Prompt. Match the string "arrangement" against each line below, and copy every line that matches.

**** Supplied records ****

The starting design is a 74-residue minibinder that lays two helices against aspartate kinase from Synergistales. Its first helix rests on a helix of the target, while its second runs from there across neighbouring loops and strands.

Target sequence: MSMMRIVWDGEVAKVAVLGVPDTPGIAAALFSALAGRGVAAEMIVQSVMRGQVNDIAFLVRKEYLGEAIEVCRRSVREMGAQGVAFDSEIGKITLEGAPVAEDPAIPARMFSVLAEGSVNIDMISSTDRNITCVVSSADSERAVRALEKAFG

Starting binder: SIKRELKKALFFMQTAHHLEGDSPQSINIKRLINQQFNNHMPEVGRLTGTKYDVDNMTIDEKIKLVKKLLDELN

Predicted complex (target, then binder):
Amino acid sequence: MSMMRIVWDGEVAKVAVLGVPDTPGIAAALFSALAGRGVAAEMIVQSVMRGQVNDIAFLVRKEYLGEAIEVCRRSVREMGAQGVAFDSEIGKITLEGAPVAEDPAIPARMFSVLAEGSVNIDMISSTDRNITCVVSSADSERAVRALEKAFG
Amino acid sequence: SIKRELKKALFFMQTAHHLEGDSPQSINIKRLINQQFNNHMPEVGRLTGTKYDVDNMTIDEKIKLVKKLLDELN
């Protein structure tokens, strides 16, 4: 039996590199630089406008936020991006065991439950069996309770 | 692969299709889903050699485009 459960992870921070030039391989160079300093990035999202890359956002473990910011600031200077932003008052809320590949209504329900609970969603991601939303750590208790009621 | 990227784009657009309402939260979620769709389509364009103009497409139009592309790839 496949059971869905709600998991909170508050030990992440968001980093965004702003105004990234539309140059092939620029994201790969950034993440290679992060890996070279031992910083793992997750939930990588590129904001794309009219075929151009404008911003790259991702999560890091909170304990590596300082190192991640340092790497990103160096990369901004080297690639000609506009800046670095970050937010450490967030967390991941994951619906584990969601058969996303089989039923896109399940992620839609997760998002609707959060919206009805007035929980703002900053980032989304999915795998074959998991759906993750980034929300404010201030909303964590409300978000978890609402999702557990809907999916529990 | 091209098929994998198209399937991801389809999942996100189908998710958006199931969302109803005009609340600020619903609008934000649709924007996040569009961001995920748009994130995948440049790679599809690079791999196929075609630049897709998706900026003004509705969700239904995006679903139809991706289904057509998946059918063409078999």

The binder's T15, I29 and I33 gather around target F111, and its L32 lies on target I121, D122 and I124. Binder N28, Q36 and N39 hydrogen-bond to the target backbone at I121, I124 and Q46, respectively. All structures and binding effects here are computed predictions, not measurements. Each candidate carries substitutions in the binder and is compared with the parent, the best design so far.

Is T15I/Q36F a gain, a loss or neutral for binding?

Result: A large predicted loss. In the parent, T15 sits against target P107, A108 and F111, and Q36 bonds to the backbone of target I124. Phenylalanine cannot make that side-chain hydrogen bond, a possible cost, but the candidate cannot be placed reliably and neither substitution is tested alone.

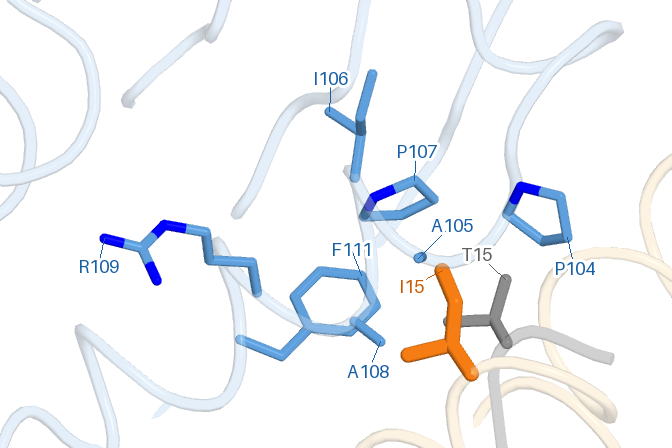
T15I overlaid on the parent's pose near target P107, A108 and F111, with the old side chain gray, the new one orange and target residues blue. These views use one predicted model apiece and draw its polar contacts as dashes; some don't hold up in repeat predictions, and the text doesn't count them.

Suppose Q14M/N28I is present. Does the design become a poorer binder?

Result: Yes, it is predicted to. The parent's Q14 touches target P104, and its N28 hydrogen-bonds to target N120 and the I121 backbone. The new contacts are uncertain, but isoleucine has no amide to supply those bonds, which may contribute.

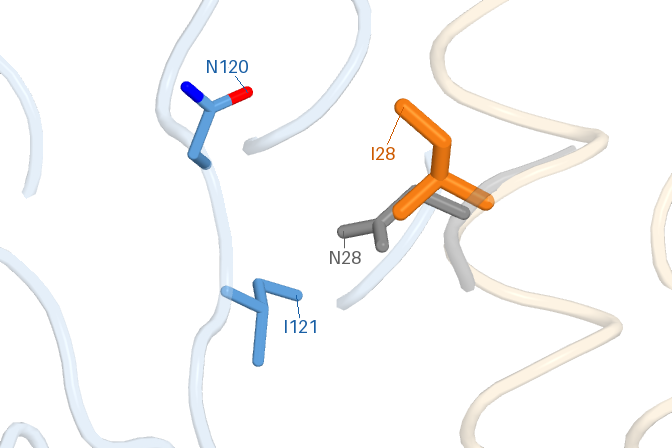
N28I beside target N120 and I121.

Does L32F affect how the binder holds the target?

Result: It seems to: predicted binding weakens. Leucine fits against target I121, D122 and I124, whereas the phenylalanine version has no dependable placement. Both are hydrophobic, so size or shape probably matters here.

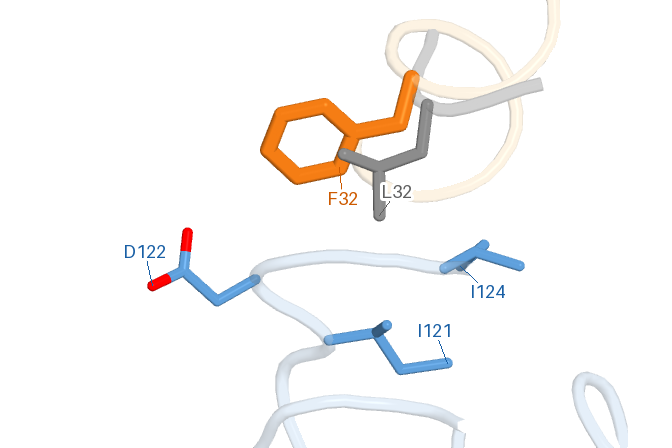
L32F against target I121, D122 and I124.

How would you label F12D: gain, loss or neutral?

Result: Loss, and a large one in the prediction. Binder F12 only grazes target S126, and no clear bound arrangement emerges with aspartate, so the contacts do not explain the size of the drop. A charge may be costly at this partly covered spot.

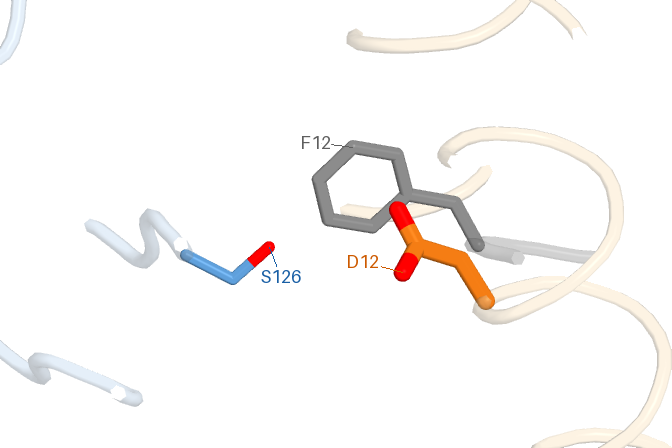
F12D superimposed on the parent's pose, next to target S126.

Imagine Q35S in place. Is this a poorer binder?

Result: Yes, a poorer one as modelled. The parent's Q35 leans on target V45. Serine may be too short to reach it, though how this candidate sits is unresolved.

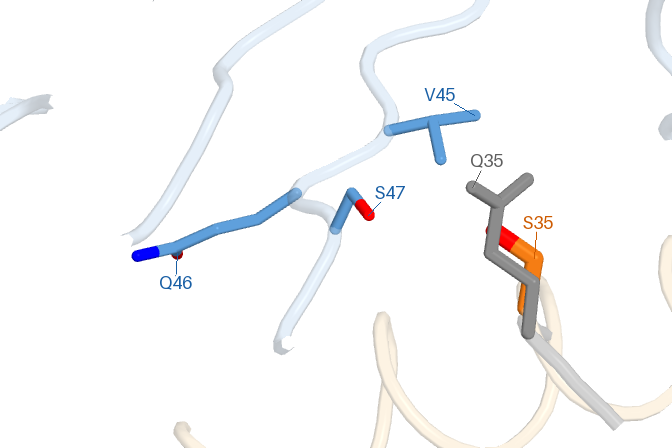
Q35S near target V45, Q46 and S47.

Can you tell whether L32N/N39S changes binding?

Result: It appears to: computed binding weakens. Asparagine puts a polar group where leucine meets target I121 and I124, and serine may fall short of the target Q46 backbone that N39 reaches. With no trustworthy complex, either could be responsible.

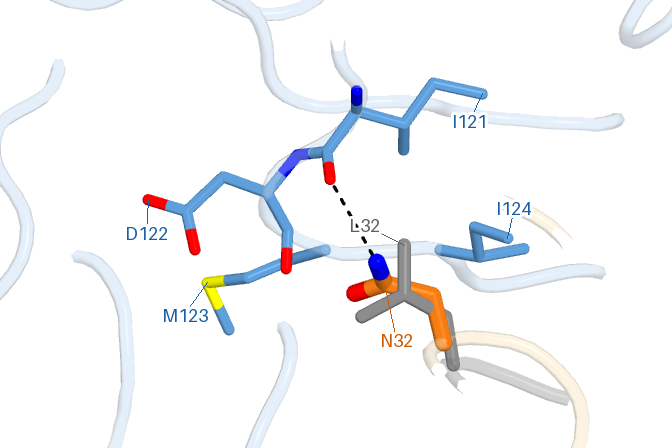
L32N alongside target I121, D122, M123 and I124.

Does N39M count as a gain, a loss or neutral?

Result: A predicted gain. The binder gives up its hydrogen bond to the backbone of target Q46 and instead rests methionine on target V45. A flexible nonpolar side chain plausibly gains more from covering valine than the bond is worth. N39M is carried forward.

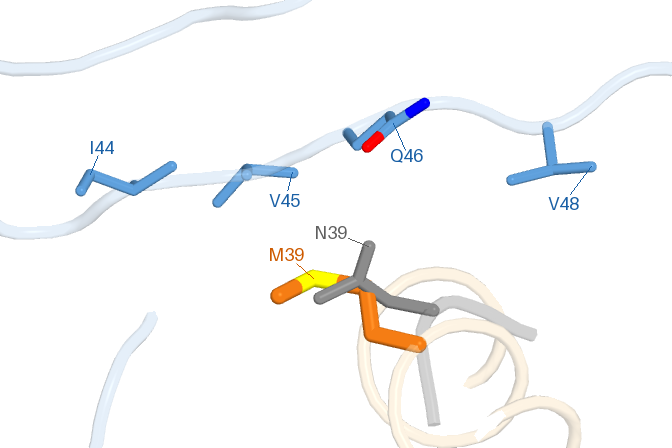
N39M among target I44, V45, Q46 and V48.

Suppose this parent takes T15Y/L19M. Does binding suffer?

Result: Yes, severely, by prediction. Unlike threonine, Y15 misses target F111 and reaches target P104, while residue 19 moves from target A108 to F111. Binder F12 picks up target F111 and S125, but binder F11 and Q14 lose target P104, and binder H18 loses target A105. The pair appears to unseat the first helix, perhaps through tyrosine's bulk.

****
**** Supplied records ****

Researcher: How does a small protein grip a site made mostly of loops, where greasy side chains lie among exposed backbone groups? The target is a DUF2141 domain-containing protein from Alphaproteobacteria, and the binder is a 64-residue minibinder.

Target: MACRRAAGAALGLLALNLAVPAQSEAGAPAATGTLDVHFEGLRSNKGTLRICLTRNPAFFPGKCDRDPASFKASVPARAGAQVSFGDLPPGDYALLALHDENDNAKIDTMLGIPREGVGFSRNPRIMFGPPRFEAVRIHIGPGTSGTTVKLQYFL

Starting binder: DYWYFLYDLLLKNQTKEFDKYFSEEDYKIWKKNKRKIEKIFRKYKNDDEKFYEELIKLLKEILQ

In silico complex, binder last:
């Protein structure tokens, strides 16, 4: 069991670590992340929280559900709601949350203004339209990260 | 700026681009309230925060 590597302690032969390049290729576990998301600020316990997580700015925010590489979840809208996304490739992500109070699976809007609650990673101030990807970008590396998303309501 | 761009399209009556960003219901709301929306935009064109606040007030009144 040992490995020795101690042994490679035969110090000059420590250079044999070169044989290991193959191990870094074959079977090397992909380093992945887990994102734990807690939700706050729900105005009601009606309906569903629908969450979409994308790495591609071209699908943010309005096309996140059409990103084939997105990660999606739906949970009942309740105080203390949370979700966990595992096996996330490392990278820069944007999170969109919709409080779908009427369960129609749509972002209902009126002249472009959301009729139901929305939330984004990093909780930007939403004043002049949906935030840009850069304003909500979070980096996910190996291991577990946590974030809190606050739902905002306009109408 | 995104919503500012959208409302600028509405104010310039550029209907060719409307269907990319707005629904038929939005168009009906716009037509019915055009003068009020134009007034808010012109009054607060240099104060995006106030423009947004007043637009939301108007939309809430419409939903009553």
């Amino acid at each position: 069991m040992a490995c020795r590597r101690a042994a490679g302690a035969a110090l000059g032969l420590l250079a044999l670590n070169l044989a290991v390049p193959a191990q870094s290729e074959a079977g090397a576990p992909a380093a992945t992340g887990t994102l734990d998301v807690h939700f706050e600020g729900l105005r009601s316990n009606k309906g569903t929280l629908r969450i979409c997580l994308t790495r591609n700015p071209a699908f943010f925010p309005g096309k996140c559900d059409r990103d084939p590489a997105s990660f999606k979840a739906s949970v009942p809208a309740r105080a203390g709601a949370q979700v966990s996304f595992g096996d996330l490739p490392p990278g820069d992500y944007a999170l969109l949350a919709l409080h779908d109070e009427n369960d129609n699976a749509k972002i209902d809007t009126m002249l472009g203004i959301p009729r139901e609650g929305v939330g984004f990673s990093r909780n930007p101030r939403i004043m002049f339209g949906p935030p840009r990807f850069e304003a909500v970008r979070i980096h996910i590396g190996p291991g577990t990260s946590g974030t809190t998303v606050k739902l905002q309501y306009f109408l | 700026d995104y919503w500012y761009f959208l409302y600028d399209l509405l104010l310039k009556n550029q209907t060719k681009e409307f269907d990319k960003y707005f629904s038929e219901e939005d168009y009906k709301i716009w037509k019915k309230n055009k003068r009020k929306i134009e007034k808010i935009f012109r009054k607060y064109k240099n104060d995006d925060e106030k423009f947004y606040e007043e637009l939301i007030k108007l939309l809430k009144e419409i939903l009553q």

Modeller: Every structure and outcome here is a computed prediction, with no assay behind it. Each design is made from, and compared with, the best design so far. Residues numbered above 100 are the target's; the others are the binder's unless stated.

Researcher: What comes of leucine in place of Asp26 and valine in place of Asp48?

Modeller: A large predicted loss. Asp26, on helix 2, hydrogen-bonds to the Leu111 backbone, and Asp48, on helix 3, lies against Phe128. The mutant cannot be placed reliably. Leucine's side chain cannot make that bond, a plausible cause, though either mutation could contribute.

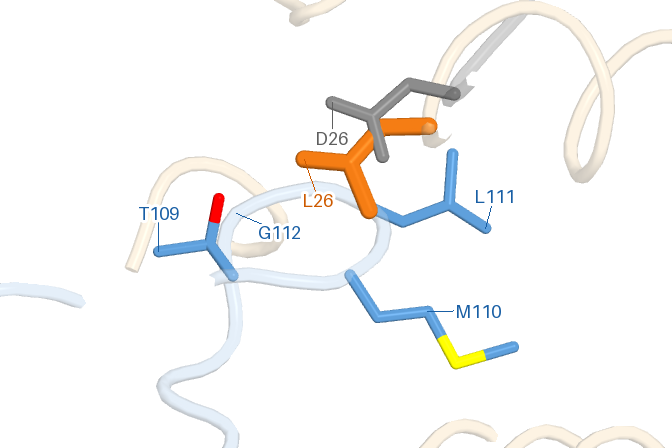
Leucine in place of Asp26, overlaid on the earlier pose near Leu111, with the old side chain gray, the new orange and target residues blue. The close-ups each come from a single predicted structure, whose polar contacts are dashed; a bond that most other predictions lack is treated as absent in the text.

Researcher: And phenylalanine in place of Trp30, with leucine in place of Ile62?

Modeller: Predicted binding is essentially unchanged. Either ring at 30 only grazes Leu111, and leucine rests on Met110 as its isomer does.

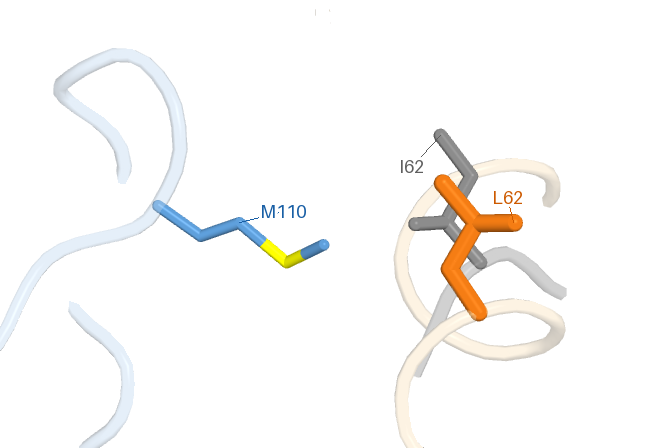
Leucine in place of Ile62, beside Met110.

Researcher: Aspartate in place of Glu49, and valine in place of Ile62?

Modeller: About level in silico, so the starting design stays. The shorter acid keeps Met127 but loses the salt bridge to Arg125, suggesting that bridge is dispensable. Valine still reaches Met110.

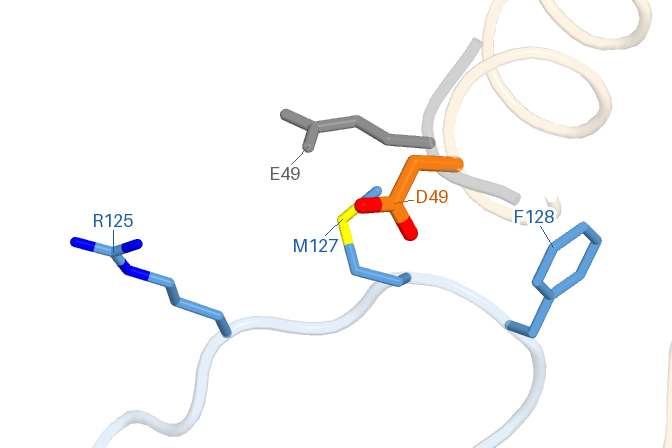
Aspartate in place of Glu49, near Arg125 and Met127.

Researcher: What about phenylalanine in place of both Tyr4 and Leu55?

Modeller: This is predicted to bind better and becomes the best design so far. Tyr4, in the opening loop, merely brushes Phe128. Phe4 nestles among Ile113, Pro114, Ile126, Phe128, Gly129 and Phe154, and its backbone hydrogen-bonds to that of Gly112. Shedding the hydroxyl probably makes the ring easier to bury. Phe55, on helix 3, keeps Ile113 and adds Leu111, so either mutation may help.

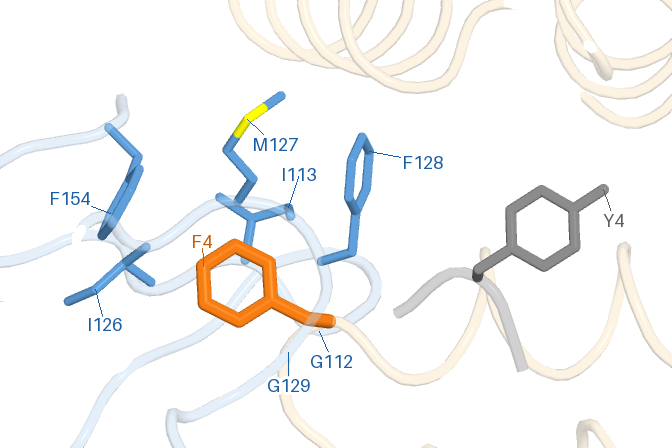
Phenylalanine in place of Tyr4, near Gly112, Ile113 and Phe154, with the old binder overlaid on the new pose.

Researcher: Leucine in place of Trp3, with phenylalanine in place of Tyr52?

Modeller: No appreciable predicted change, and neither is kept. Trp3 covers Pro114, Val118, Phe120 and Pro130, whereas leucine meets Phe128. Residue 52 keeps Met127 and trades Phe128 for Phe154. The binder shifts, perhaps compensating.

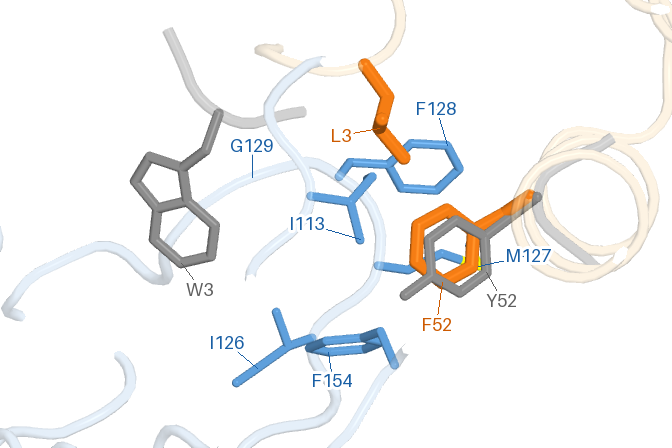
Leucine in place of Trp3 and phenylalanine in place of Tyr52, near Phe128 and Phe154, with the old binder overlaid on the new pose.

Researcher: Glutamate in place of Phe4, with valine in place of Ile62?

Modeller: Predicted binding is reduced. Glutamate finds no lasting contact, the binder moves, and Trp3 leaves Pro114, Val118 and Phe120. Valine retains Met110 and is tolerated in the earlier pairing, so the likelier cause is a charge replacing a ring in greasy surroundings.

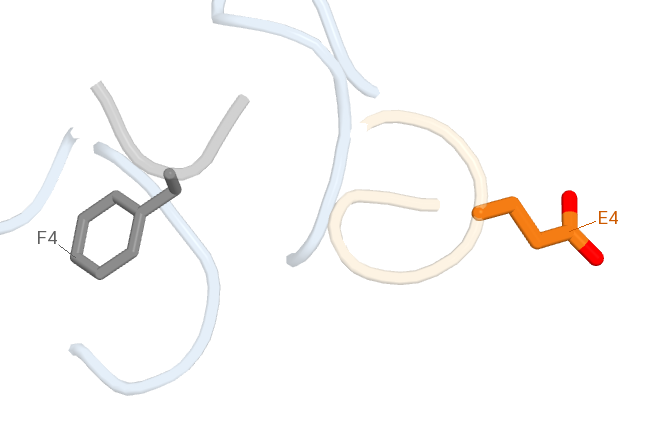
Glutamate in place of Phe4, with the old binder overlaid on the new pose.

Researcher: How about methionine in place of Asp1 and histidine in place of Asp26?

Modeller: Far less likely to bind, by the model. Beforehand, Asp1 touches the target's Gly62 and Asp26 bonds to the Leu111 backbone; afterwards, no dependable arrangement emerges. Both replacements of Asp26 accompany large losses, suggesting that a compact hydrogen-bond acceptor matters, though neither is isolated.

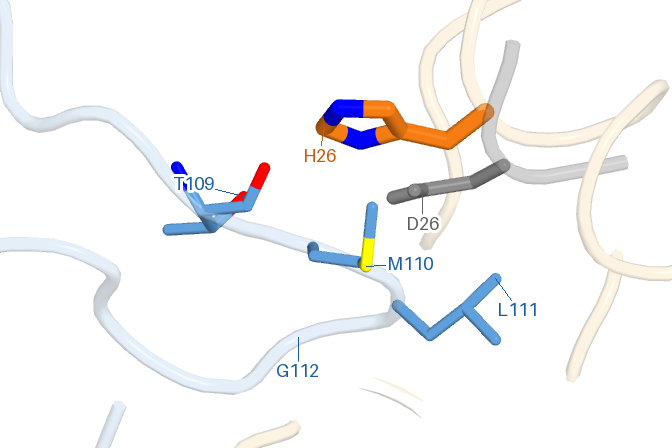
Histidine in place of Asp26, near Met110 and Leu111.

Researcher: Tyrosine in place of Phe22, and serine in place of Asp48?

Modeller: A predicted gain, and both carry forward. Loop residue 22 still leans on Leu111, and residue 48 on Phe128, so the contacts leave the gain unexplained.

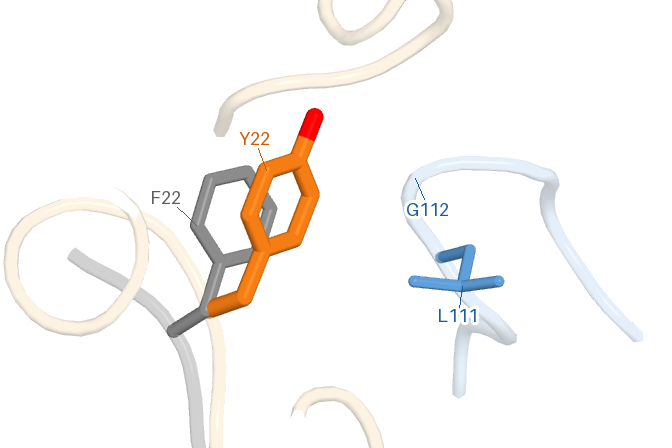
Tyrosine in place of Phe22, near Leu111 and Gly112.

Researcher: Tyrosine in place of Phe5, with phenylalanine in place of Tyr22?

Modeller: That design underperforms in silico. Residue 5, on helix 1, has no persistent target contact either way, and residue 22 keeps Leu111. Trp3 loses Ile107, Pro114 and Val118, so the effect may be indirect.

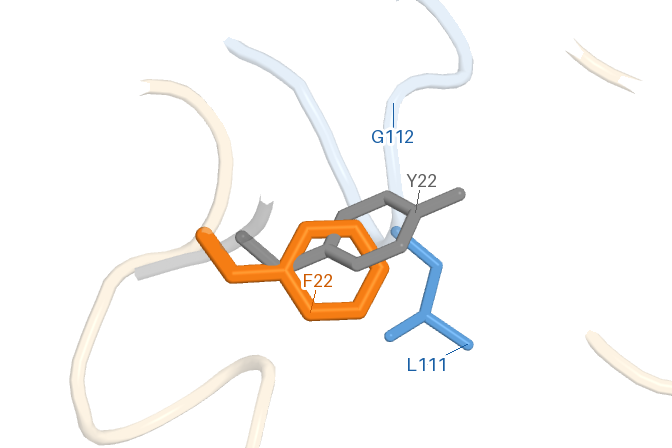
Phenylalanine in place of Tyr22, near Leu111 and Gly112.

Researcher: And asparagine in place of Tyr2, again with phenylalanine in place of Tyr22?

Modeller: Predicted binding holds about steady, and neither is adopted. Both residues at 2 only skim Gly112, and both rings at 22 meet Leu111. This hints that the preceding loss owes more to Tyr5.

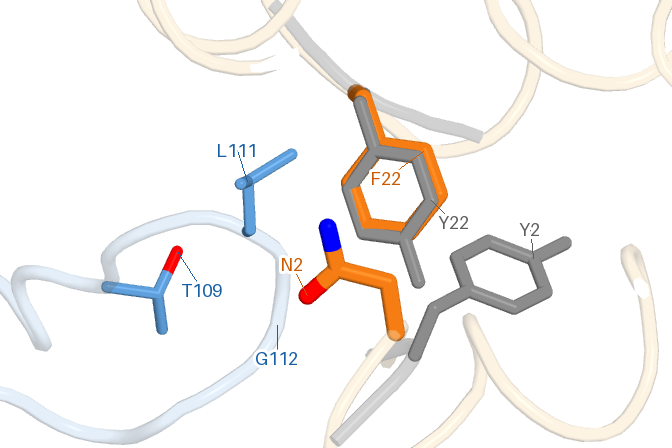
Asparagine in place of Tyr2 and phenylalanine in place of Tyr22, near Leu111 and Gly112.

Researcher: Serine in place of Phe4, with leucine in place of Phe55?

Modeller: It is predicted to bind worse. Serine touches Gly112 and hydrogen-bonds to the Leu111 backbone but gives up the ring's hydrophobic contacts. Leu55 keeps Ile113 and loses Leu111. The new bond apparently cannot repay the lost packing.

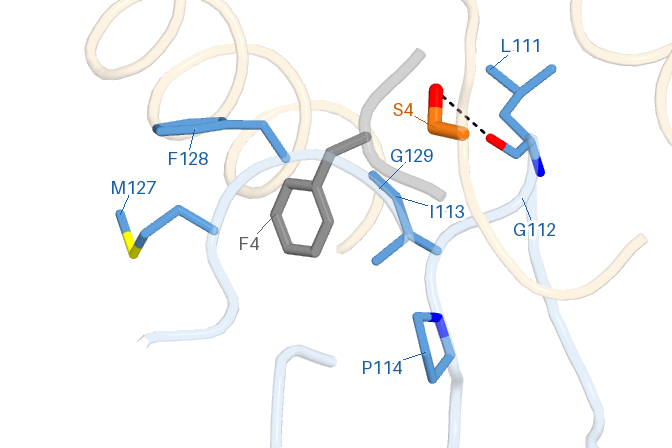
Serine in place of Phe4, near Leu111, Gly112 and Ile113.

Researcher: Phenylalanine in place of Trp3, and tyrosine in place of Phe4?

****

Expected answer.
Result: Loss, and a large one in the prediction. Binder F12 only grazes target S126, and no clear bound arrangement emerges with aspartate, so the contacts do not explain the size of the drop. A charge may be costly at this partly covered spot.
Modeller: Far less likely to bind, by the model. Beforehand, Asp1 touches the target's Gly62 and Asp26 bonds to the Leu111 backbone; afterwards, no dependable arrangement emerges. Both replacements of Asp26 accompany large losses, suggesting that a compact hydrogen-bond acceptor matters, though neither is isolated.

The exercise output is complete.